◆ Your objective
Reproduce the opening lines of the records exactly, up to and including the line in which "Co-folded model of" occurs.

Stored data
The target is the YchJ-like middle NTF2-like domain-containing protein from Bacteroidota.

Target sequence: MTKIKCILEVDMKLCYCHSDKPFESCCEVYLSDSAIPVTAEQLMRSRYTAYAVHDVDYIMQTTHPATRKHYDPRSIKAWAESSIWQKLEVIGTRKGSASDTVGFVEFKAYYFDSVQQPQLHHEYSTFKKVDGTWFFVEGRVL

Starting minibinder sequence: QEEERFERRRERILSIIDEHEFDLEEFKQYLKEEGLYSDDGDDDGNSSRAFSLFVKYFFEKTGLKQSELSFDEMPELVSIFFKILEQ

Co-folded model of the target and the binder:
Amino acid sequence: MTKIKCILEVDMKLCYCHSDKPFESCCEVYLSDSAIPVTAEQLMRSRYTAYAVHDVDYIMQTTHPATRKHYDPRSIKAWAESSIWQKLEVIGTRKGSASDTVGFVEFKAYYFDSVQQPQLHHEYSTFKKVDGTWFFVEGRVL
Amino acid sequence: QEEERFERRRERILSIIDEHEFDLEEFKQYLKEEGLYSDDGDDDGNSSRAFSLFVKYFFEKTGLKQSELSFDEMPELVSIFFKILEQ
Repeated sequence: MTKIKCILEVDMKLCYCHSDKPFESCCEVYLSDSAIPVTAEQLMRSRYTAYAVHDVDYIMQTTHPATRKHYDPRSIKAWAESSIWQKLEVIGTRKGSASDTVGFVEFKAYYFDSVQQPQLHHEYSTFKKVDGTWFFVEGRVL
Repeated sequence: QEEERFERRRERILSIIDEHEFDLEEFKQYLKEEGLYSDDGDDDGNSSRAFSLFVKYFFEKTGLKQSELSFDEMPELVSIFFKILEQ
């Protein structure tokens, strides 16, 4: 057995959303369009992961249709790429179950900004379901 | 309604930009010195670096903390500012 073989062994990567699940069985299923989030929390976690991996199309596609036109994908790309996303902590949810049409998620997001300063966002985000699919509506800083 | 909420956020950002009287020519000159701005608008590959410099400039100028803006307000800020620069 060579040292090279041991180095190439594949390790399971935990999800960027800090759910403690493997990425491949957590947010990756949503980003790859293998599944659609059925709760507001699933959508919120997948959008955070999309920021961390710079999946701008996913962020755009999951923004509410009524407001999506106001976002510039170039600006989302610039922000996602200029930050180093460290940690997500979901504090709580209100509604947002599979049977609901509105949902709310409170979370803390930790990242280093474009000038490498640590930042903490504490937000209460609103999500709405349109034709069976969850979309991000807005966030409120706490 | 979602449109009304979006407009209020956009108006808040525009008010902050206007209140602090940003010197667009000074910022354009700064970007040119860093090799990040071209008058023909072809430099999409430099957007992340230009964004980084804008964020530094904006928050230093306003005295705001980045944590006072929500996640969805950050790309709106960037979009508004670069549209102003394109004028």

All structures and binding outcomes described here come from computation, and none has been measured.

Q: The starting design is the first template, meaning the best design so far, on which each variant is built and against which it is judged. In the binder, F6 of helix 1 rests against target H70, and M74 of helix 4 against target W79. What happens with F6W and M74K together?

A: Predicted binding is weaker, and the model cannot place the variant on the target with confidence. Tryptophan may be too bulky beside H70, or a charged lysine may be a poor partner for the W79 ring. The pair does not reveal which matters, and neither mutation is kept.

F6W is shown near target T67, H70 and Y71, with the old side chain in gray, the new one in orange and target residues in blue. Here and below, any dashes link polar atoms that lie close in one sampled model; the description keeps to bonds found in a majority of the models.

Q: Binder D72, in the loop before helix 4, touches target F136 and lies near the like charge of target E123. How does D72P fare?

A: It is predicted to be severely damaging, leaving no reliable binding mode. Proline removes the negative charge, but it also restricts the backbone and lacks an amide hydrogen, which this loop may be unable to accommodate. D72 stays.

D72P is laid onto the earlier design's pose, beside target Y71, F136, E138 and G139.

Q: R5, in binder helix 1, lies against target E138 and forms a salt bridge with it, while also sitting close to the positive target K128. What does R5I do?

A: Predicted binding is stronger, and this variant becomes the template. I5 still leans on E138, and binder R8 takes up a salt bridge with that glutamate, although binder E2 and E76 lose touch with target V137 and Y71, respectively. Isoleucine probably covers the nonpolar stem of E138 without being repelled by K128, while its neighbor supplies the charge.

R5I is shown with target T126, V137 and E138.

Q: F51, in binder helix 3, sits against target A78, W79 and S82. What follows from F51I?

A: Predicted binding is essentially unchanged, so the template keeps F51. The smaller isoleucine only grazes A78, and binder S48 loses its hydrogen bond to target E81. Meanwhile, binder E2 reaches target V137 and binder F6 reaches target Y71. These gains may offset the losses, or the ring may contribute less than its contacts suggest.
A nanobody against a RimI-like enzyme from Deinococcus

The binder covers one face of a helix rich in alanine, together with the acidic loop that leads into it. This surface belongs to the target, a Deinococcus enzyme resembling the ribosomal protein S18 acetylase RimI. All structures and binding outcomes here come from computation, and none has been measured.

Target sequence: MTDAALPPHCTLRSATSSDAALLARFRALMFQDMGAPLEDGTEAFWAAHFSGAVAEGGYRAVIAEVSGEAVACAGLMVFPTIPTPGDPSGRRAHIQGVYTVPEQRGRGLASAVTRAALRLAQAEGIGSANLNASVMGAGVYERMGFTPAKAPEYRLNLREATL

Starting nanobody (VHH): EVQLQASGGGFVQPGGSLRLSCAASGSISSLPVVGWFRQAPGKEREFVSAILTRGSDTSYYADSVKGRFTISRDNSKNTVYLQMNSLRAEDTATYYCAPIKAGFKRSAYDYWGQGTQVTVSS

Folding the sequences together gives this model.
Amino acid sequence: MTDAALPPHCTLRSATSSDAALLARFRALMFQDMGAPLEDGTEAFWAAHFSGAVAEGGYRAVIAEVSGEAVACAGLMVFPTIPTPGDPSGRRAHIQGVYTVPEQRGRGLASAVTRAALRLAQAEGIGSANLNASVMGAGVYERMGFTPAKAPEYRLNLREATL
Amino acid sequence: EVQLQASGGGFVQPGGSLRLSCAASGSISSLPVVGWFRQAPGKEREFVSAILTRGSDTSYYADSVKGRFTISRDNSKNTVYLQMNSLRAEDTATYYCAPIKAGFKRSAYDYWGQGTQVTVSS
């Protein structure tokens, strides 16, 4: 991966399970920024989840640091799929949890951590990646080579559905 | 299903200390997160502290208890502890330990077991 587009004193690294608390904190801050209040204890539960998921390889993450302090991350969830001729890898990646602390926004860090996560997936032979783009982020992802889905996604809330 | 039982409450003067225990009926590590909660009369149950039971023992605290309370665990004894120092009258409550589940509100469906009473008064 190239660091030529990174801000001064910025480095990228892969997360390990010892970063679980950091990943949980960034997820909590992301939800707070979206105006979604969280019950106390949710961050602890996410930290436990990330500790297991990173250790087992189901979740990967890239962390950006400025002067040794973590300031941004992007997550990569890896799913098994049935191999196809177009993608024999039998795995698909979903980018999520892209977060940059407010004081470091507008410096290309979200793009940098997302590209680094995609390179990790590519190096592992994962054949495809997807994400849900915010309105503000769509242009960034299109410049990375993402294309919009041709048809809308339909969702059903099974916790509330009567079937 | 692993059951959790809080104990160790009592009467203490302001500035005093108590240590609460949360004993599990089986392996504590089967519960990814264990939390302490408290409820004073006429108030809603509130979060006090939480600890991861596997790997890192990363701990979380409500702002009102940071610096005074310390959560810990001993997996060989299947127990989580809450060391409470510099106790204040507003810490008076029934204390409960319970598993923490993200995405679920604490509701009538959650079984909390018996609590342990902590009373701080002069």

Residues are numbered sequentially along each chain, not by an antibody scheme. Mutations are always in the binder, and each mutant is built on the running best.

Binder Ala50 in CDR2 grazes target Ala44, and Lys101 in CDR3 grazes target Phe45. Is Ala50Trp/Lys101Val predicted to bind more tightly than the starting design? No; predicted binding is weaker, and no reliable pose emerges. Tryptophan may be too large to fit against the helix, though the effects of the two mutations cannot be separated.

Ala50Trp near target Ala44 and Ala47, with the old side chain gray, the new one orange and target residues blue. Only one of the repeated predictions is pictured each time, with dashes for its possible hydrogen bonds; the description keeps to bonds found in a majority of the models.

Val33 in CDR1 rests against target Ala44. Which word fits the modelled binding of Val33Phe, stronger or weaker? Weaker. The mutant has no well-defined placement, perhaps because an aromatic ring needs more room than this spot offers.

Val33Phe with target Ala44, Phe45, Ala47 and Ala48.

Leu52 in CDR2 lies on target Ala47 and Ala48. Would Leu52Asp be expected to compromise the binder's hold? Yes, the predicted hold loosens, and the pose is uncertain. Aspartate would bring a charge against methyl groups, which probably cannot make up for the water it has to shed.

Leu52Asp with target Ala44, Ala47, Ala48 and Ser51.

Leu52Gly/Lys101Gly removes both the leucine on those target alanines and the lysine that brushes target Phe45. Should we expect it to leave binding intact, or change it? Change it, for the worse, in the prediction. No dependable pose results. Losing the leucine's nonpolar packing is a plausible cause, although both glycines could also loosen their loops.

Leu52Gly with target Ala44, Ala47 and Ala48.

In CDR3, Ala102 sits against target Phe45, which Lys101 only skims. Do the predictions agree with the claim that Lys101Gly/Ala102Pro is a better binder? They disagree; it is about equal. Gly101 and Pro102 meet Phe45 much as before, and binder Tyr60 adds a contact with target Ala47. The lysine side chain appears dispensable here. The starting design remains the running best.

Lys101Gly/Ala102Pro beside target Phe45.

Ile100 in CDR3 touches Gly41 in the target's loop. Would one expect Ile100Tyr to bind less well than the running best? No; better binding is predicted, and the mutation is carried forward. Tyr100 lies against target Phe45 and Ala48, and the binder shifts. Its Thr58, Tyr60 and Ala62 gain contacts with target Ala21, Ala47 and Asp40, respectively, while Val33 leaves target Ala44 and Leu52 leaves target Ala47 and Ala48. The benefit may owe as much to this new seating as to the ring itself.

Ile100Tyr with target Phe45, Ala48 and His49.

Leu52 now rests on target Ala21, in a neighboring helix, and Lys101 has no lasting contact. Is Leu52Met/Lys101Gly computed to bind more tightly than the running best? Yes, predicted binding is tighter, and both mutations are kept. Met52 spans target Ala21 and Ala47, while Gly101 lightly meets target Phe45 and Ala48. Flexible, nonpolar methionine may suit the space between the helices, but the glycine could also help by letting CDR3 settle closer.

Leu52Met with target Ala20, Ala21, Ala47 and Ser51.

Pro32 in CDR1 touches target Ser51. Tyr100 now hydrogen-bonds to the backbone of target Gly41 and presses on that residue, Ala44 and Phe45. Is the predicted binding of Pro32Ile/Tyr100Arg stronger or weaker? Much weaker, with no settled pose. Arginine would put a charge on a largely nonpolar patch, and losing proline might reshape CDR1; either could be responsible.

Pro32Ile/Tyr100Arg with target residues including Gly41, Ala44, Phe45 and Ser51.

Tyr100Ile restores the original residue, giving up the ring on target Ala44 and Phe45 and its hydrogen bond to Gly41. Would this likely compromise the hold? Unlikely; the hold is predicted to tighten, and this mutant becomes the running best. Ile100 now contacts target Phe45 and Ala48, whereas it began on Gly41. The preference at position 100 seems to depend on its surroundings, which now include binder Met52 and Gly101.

◆ Exercise answer
The target is the YchJ-like middle NTF2-like domain-containing protein from Bacteroidota.

Target sequence: MTKIKCILEVDMKLCYCHSDKPFESCCEVYLSDSAIPVTAEQLMRSRYTAYAVHDVDYIMQTTHPATRKHYDPRSIKAWAESSIWQKLEVIGTRKGSASDTVGFVEFKAYYFDSVQQPQLHHEYSTFKKVDGTWFFVEGRVL

Starting minibinder sequence: QEEERFERRRERILSIIDEHEFDLEEFKQYLKEEGLYSDDGDDDGNSSRAFSLFVKYFFEKTGLKQSELSFDEMPELVSIFFKILEQ

Co-folded model of the target and the binder:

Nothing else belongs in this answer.